Provided data below:
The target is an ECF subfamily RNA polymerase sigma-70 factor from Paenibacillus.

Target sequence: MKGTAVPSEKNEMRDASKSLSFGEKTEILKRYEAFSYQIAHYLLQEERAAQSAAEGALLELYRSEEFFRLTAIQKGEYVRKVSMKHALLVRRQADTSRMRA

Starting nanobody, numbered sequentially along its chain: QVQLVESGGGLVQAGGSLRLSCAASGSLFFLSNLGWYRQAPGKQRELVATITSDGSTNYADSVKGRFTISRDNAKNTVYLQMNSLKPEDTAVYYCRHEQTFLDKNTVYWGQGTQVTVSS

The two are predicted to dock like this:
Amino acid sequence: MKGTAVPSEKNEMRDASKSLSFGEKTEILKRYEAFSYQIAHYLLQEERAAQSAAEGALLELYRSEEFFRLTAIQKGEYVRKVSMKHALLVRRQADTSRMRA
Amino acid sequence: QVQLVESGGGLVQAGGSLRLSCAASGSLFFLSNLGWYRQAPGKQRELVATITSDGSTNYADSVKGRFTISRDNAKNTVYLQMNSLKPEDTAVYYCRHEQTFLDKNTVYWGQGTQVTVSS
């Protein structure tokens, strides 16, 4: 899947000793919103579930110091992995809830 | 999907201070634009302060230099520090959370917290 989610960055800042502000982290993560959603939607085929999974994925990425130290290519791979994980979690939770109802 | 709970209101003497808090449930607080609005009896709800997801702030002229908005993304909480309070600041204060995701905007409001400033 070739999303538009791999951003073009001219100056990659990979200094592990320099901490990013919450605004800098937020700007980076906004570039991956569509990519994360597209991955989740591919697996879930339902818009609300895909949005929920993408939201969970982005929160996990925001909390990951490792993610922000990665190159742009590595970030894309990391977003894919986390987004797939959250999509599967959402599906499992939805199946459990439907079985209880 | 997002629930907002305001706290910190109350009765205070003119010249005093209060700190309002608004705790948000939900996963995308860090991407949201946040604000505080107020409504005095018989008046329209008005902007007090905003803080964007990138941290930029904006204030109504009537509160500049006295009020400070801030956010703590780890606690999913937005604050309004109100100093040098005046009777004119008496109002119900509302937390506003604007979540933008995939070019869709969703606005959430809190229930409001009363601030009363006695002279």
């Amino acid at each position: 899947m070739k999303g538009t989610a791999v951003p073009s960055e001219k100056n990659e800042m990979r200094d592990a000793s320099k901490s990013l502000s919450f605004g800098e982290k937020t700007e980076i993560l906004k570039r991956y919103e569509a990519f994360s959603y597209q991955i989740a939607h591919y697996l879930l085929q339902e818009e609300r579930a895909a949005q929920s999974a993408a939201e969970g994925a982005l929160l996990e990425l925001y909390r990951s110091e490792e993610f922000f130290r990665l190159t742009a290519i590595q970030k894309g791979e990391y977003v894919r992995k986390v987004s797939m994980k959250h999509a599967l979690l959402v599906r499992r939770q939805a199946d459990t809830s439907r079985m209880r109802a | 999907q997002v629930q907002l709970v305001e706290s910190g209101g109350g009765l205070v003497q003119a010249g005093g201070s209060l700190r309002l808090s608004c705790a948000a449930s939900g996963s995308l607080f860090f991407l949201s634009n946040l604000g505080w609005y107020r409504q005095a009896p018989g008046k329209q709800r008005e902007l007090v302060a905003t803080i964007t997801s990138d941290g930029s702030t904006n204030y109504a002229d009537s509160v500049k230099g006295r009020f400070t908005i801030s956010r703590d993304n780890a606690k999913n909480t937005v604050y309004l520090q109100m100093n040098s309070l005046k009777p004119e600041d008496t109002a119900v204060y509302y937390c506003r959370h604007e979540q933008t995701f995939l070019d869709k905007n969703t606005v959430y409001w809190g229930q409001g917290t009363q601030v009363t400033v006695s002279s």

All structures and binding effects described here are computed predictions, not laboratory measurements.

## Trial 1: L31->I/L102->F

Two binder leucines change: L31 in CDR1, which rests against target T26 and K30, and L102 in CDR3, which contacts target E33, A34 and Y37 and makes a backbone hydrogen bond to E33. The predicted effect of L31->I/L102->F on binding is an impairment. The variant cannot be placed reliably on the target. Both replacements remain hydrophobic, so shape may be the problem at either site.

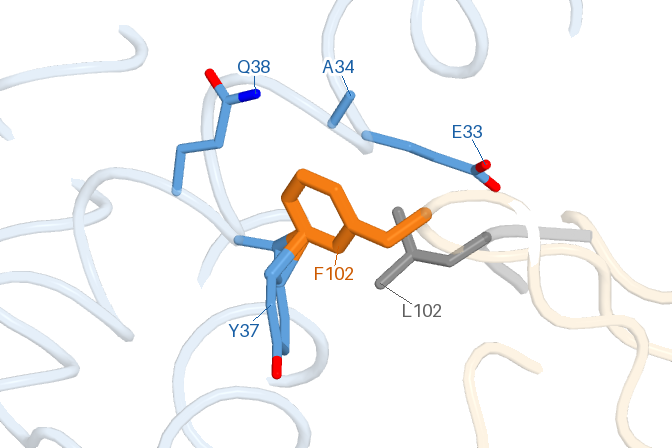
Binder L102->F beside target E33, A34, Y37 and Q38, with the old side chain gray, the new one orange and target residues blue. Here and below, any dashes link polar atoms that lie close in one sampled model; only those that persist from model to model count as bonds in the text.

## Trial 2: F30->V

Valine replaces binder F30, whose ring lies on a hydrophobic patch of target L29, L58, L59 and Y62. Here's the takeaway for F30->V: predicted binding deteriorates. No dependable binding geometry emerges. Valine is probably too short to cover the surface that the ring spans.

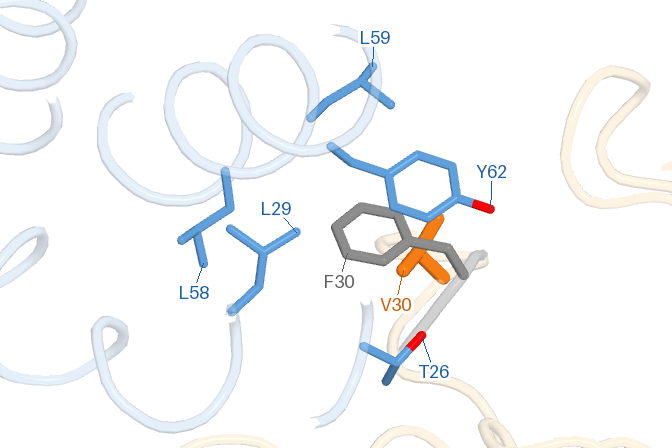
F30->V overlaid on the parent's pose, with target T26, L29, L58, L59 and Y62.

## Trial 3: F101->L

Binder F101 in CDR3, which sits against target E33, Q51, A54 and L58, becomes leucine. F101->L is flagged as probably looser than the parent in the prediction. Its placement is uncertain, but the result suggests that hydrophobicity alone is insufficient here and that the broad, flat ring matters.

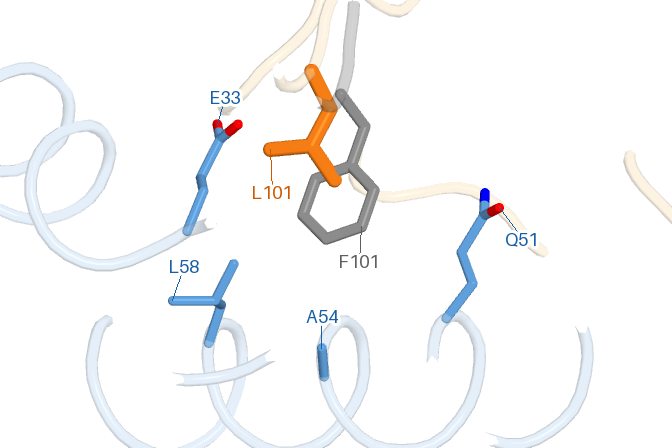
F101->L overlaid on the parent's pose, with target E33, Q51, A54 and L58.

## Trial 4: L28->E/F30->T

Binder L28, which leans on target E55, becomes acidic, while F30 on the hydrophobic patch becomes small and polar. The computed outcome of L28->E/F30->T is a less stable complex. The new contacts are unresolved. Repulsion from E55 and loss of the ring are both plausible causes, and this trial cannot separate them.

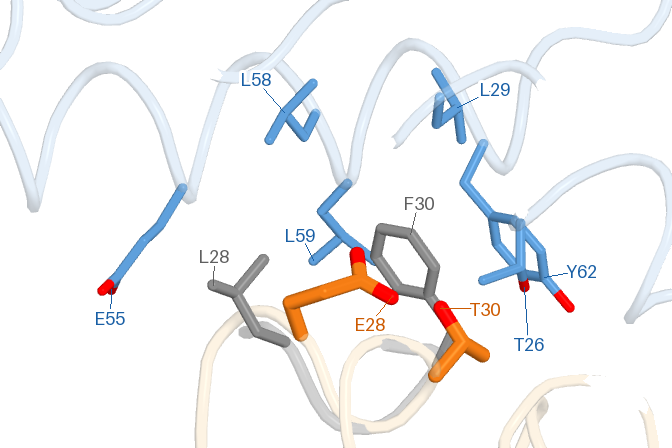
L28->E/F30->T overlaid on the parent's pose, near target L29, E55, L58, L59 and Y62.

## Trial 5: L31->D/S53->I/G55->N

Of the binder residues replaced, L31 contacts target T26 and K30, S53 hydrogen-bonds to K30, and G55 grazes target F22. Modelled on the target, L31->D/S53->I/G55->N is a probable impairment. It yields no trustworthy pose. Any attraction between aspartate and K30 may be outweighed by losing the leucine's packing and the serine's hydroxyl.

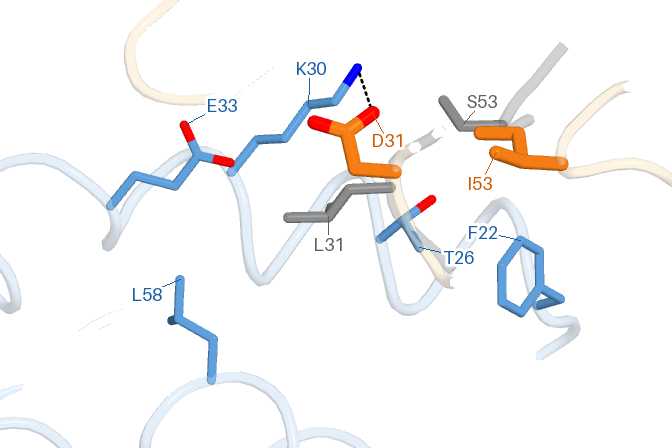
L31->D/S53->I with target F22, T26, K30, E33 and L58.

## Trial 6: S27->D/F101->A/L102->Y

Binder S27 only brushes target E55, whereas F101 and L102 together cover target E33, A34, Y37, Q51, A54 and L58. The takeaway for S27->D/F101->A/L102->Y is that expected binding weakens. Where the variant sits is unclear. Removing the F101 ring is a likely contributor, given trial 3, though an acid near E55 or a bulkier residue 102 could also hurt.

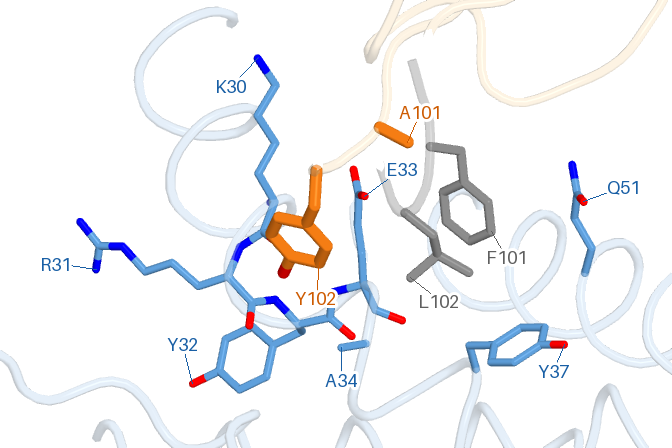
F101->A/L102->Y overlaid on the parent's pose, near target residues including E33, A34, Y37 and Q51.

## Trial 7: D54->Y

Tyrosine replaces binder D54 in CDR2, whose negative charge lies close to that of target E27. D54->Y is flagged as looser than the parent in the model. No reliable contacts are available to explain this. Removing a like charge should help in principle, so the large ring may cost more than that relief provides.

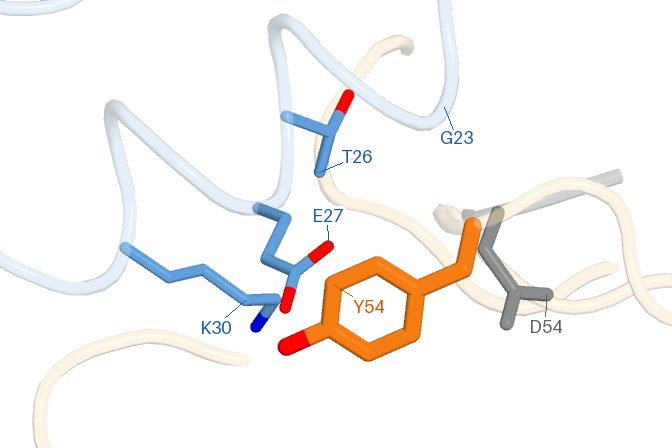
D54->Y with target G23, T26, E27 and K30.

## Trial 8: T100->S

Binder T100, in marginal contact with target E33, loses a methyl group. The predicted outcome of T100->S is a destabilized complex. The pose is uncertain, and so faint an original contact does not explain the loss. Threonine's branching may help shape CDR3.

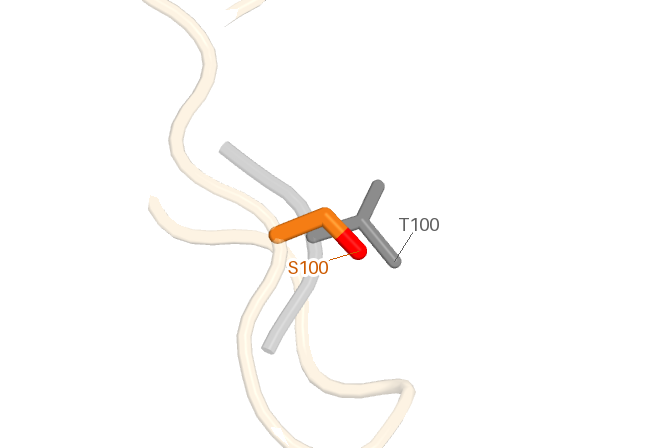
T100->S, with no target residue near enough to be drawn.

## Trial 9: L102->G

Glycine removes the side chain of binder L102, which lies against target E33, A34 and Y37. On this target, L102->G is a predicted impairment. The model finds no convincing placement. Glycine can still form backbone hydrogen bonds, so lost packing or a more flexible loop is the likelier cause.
End of Provided data.
__Your task__: Could you transcribe all of the data exactly, keeping every picture out of the copy?

__Answer__:
The target is an ECF subfamily RNA polymerase sigma-70 factor from Paenibacillus.

Target sequence: MKGTAVPSEKNEMRDASKSLSFGEKTEILKRYEAFSYQIAHYLLQEERAAQSAAEGALLELYRSEEFFRLTAIQKGEYVRKVSMKHALLVRRQADTSRMRA

Starting nanobody, numbered sequentially along its chain: QVQLVESGGGLVQAGGSLRLSCAASGSLFFLSNLGWYRQAPGKQRELVATITSDGSTNYADSVKGRFTISRDNAKNTVYLQMNSLKPEDTAVYYCRHEQTFLDKNTVYWGQGTQVTVSS

The two are predicted to dock like this:
Amino acid sequence: MKGTAVPSEKNEMRDASKSLSFGEKTEILKRYEAFSYQIAHYLLQEERAAQSAAEGALLELYRSEEFFRLTAIQKGEYVRKVSMKHALLVRRQADTSRMRA
Amino acid sequence: QVQLVESGGGLVQAGGSLRLSCAASGSLFFLSNLGWYRQAPGKQRELVATITSDGSTNYADSVKGRFTISRDNAKNTVYLQMNSLKPEDTAVYYCRHEQTFLDKNTVYWGQGTQVTVSS
């Protein structure tokens, strides 16, 4: 899947000793919103579930110091992995809830 | 999907201070634009302060230099520090959370917290 989610960055800042502000982290993560959603939607085929999974994925990425130290290519791979994980979690939770109802 | 709970209101003497808090449930607080609005009896709800997801702030002229908005993304909480309070600041204060995701905007409001400033 070739999303538009791999951003073009001219100056990659990979200094592990320099901490990013919450605004800098937020700007980076906004570039991956569509990519994360597209991955989740591919697996879930339902818009609300895909949005929920993408939201969970982005929160996990925001909390990951490792993610922000990665190159742009590595970030894309990391977003894919986390987004797939959250999509599967959402599906499992939805199946459990439907079985209880 | 997002629930907002305001706290910190109350009765205070003119010249005093209060700190309002608004705790948000939900996963995308860090991407949201946040604000505080107020409504005095018989008046329209008005902007007090905003803080964007990138941290930029904006204030109504009537509160500049006295009020400070801030956010703590780890606690999913937005604050309004109100100093040098005046009777004119008496109002119900509302937390506003604007979540933008995939070019869709969703606005959430809190229930409001009363601030009363006695002279």
């Amino acid at each position: 899947m070739k999303g538009t989610a791999v951003p073009s960055e001219k100056n990659e800042m990979r200094d592990a000793s320099k901490s990013l502000s919450f605004g800098e982290k937020t700007e980076i993560l906004k570039r991956y919103e569509a990519f994360s959603y597209q991955i989740a939607h591919y697996l879930l085929q339902e818009e609300r579930a895909a949005q929920s999974a993408a939201e969970g994925a982005l929160l996990e990425l925001y909390r990951s110091e490792e993610f922000f130290r990665l190159t742009a290519i590595q970030k894309g791979e990391y977003v894919r992995k986390v987004s797939m994980k959250h999509a599967l979690l959402v599906r499992r939770q939805a199946d459990t809830s439907r079985m209880r109802a | 999907q997002v629930q907002l709970v305001e706290s910190g209101g109350g009765l205070v003497q003119a010249g005093g201070s209060l700190r309002l808090s608004c705790a948000a449930s939900g996963s995308l607080f860090f991407l949201s634009n946040l604000g505080w609005y107020r409504q005095a009896p018989g008046k329209q709800r008005e902007l007090v302060a905003t803080i964007t997801s990138d941290g930029s702030t904006n204030y109504a002229d009537s509160v500049k230099g006295r009020f400070t908005i801030s956010r703590d993304n780890a606690k999913n909480t937005v604050y309004l520090q109100m100093n040098s309070l005046k009777p004119e600041d008496t109002a119900v204060y509302y937390c506003r959370h604007e979540q933008t995701f995939l070019d869709k905007n969703t606005v959430y409001w809190g229930q409001g917290t009363q601030v009363t400033v006695s002279s």

All structures and binding effects described here are computed predictions, not laboratory measurements.

## Trial 1: L31->I/L102->F

Two binder leucines change: L31 in CDR1, which rests against target T26 and K30, and L102 in CDR3, which contacts target E33, A34 and Y37 and makes a backbone hydrogen bond to E33. The predicted effect of L31->I/L102->F on binding is an impairment. The variant cannot be placed reliably on the target. Both replacements remain hydrophobic, so shape may be the problem at either site.

Binder L102->F beside target E33, A34, Y37 and Q38, with the old side chain gray, the new one orange and target residues blue. Here and below, any dashes link polar atoms that lie close in one sampled model; only those that persist from model to model count as bonds in the text.

## Trial 2: F30->V

Valine replaces binder F30, whose ring lies on a hydrophobic patch of target L29, L58, L59 and Y62. Here's the takeaway for F30->V: predicted binding deteriorates. No dependable binding geometry emerges. Valine is probably too short to cover the surface that the ring spans.

F30->V overlaid on the parent's pose, with target T26, L29, L58, L59 and Y62.

## Trial 3: F101->L

Binder F101 in CDR3, which sits against target E33, Q51, A54 and L58, becomes leucine. F101->L is flagged as probably looser than the parent in the prediction. Its placement is uncertain, but the result suggests that hydrophobicity alone is insufficient here and that the broad, flat ring matters.

F101->L overlaid on the parent's pose, with target E33, Q51, A54 and L58.

## Trial 4: L28->E/F30->T

Binder L28, which leans on target E55, becomes acidic, while F30 on the hydrophobic patch becomes small and polar. The computed outcome of L28->E/F30->T is a less stable complex. The new contacts are unresolved. Repulsion from E55 and loss of the ring are both plausible causes, and this trial cannot separate them.

L28->E/F30->T overlaid on the parent's pose, near target L29, E55, L58, L59 and Y62.

## Trial 5: L31->D/S53->I/G55->N

Of the binder residues replaced, L31 contacts target T26 and K30, S53 hydrogen-bonds to K30, and G55 grazes target F22. Modelled on the target, L31->D/S53->I/G55->N is a probable impairment. It yields no trustworthy pose. Any attraction between aspartate and K30 may be outweighed by losing the leucine's packing and the serine's hydroxyl.

L31->D/S53->I with target F22, T26, K30, E33 and L58.

## Trial 6: S27->D/F101->A/L102->Y

Binder S27 only brushes target E55, whereas F101 and L102 together cover target E33, A34, Y37, Q51, A54 and L58. The takeaway for S27->D/F101->A/L102->Y is that expected binding weakens. Where the variant sits is unclear. Removing the F101 ring is a likely contributor, given trial 3, though an acid near E55 or a bulkier residue 102 could also hurt.

F101->A/L102->Y overlaid on the parent's pose, near target residues including E33, A34, Y37 and Q51.

## Trial 7: D54->Y

Tyrosine replaces binder D54 in CDR2, whose negative charge lies close to that of target E27. D54->Y is flagged as looser than the parent in the model. No reliable contacts are available to explain this. Removing a like charge should help in principle, so the large ring may cost more than that relief provides.

D54->Y with target G23, T26, E27 and K30.

## Trial 8: T100->S

Binder T100, in marginal contact with target E33, loses a methyl group. The predicted outcome of T100->S is a destabilized complex. The pose is uncertain, and so faint an original contact does not explain the loss. Threonine's branching may help shape CDR3.

T100->S, with no target residue near enough to be drawn.

## Trial 9: L102->G

Glycine removes the side chain of binder L102, which lies against target E33, A34 and Y37. On this target, L102->G is a predicted impairment. The model finds no convincing placement. Glycine can still form backbone hydrogen bonds, so lost packing or a more flexible loop is the likelier cause.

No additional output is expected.